2. De voorzieningenrechter overweegt dat op dit moment, gelet op de bestuurlijke rapportage in samenhang met de twee e-mails van de officier van justitie, ervan moet worden uitgegaan dat de twee explosies [2] zijn gericht op de inrichting. De twee explosies hebben in een zeer korte periode plaatsgevonden en de precieze aanleiding daarvoor is nog onduidelijk. Er is te weinig tijd verstreken sinds de explosies om te zeggen dat de kans op herhaling, eventueel door anderen, niet aanwezig kan worden geacht. Dat er weinig informatie is van het openbaar ministerie kan hier niet aan afdoen.
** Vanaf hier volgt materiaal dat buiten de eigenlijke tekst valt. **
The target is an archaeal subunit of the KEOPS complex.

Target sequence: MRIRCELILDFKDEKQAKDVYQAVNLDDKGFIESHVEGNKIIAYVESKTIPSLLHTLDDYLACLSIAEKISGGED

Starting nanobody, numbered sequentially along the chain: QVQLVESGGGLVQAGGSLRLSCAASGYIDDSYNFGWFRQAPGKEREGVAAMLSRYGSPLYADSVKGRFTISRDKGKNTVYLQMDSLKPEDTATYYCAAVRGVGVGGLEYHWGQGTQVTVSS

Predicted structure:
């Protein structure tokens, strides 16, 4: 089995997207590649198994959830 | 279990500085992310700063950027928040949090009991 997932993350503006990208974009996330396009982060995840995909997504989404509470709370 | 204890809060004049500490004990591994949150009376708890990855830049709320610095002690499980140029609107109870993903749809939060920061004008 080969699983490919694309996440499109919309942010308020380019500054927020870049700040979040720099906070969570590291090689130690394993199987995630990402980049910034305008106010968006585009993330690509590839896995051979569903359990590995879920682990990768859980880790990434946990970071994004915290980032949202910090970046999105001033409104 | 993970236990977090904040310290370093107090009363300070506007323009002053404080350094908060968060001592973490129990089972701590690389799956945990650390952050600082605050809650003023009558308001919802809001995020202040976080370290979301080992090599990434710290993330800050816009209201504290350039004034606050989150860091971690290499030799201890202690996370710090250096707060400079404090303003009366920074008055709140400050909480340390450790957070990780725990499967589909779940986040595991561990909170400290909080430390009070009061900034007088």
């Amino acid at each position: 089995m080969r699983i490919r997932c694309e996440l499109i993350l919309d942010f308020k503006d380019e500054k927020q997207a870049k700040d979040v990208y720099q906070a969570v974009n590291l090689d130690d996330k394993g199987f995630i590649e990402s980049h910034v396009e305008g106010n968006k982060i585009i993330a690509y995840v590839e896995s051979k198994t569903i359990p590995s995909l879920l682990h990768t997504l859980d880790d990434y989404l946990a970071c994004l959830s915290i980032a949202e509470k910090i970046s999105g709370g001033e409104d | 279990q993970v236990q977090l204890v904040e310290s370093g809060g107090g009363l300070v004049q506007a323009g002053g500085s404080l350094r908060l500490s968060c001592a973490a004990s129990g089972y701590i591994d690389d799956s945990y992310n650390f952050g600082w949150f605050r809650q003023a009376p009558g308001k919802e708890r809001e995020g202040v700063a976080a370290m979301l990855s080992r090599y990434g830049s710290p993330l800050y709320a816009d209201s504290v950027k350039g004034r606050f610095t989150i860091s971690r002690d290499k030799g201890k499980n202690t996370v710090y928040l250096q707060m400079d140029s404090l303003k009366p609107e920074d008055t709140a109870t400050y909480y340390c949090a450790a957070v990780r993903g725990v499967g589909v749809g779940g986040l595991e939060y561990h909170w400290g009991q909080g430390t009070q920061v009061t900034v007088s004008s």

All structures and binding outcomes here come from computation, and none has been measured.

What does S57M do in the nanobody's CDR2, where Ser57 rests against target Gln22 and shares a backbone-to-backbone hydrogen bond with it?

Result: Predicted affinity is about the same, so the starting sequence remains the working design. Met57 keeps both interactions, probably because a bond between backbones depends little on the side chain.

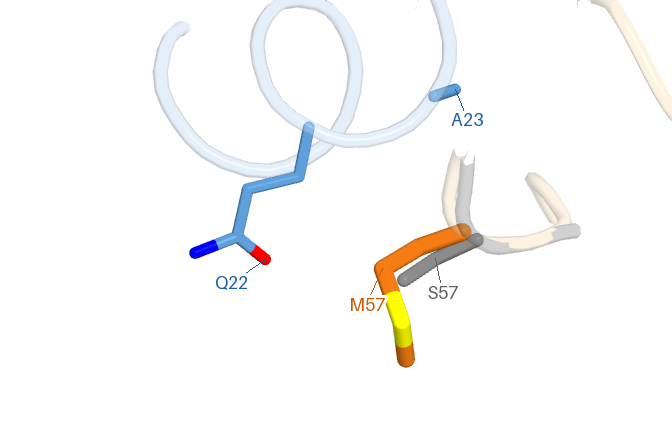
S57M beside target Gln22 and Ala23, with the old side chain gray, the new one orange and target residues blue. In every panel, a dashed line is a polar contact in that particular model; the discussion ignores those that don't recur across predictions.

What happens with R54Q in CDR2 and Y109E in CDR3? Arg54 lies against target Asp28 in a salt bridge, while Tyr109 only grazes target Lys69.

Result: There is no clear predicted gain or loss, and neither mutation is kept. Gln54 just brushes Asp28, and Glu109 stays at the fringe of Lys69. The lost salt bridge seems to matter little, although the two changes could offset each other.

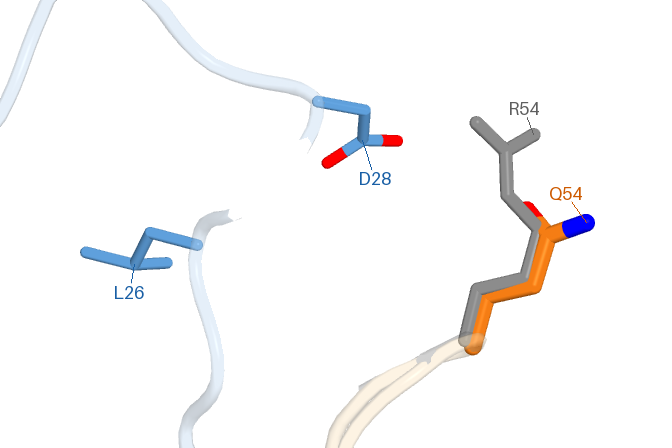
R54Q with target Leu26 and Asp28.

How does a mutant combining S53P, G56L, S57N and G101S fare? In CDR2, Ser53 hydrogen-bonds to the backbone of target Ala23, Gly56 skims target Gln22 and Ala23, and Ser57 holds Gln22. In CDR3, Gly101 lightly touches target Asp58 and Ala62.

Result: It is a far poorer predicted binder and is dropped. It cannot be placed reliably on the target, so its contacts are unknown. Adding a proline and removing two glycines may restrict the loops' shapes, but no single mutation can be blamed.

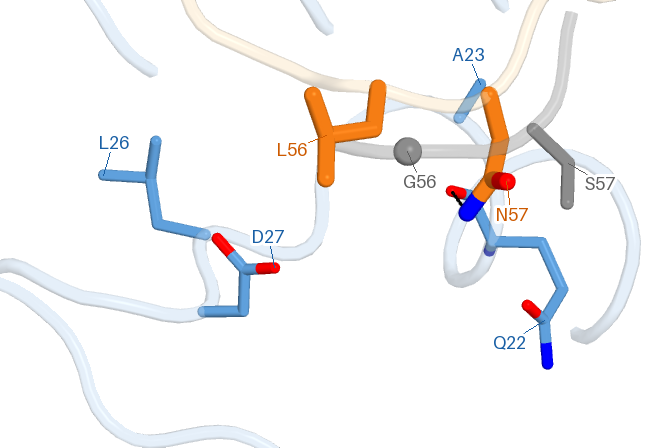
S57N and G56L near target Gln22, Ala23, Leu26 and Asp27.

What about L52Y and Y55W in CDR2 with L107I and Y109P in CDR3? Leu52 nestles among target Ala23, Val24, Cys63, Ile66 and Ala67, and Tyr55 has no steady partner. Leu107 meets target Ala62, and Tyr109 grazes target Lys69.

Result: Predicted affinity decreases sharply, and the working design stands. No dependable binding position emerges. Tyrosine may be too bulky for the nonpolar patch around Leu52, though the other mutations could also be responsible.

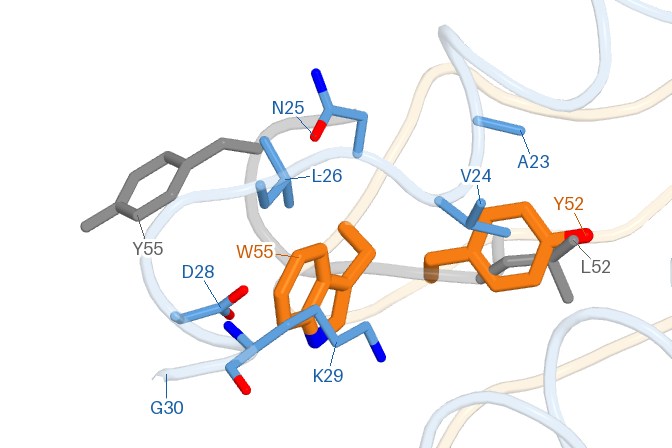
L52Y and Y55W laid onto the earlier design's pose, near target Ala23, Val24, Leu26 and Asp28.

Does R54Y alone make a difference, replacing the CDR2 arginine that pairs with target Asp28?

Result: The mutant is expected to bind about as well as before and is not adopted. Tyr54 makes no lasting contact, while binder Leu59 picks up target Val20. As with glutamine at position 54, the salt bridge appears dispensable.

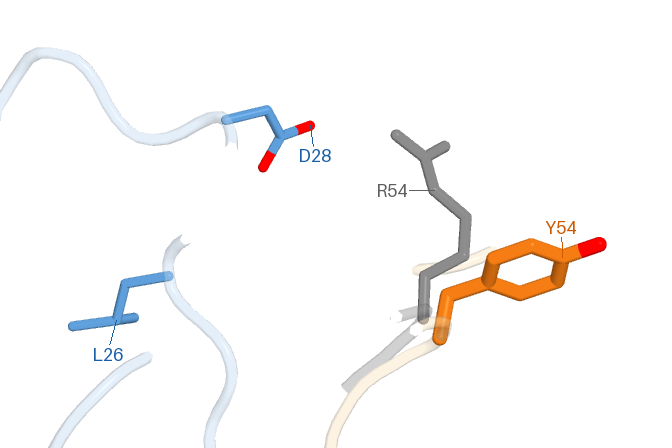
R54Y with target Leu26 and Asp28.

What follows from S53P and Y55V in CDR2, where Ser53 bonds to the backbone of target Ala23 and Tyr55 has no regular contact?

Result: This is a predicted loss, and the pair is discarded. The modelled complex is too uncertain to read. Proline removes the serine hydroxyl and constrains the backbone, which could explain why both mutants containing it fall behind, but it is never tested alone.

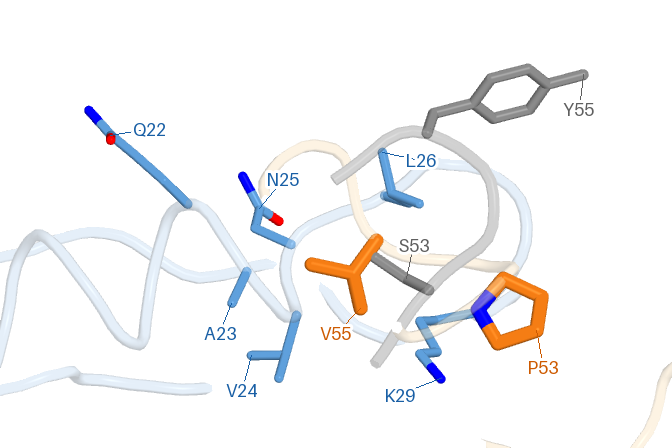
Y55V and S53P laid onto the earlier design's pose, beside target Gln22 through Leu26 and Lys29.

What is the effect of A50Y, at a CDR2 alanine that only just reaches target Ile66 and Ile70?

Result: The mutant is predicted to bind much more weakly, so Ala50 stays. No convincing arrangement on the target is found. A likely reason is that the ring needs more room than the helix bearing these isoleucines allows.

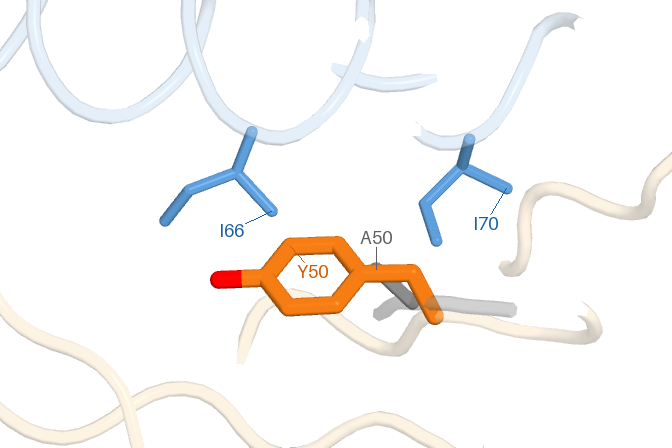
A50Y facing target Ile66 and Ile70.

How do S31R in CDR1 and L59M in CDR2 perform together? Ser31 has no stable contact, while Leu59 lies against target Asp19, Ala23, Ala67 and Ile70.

Er loopt een strafrechtelijk onderzoek en dan is het begrijpelijk dat niet volledig inzicht kan worden gegeven in de bevindingen. De sluiting voelt waarschijnlijk als een straf, maar volgens vaste rechtspraak is het geen punitieve sanctie. [3] Persoonlijke verwijtbaarheid van verzoekster is niet nodig voor een sluiting en verweerder heeft verzoekster ook geen verwijt gemaakt. Het gaat hier om de inrichting. Verweerder is bevoegd om de inrichting te sluiten en heeft dit noodzakelijk en evenwichtig mogen achten. Het is duidelijk dat het voor verzoekster, om zonder inkomsten te zijn, heel zwaar is. Maar met meerdere incidenten in een zeer korte tijd, weegt het belang van de bescherming van de openbare orde en veiligheid op dit moment zwaarder dan het belang van verzoekster. Verweerder heeft aangegeven dat, als nieuwe informatie voorhanden is waaruit blijkt dat de dreiging weg is, dit anders kan worden.
3. De voorzieningenrechter wijst het verzoek om een voorlopige voorziening af. Voor een proceskostenveroordeling of vergoeding van het griffierecht bestaat geen aanleiding.

Beslissing

De voorzieningenrechter wijst het verzoek om een voorlopige voorziening af.
Deze uitspraak is gedaan door mr. M.D. Gunster, voorzieningenrechter, in aanwezigheid van A.J. van Rossum, griffier. De beslissing is in het openbaar uitgesproken op 8 juli 2024.
griffier voorzieningenrechter
Een afschrift van deze uitspraak verzonden aan partijen op:

Tegen deze uitspraak staat geen hoger beroep of verzet open

Voetnoten

1.Artikel 174, eerste en derde lid, van de Gemeentewet, artikel 2:79, eerste lid, van de Algemene plaatselijke verordening voor de gemeente Den Haag (APV)
2.Op 10 juni 2024 en 13 juni 2024
3.Uitspraak van de Afdeling bestuursrechtspraak van de Raad van State (de Afdeling) van 7 september 2022 (ECLI:NL:RVS:2022:2614), r.o. 11.2.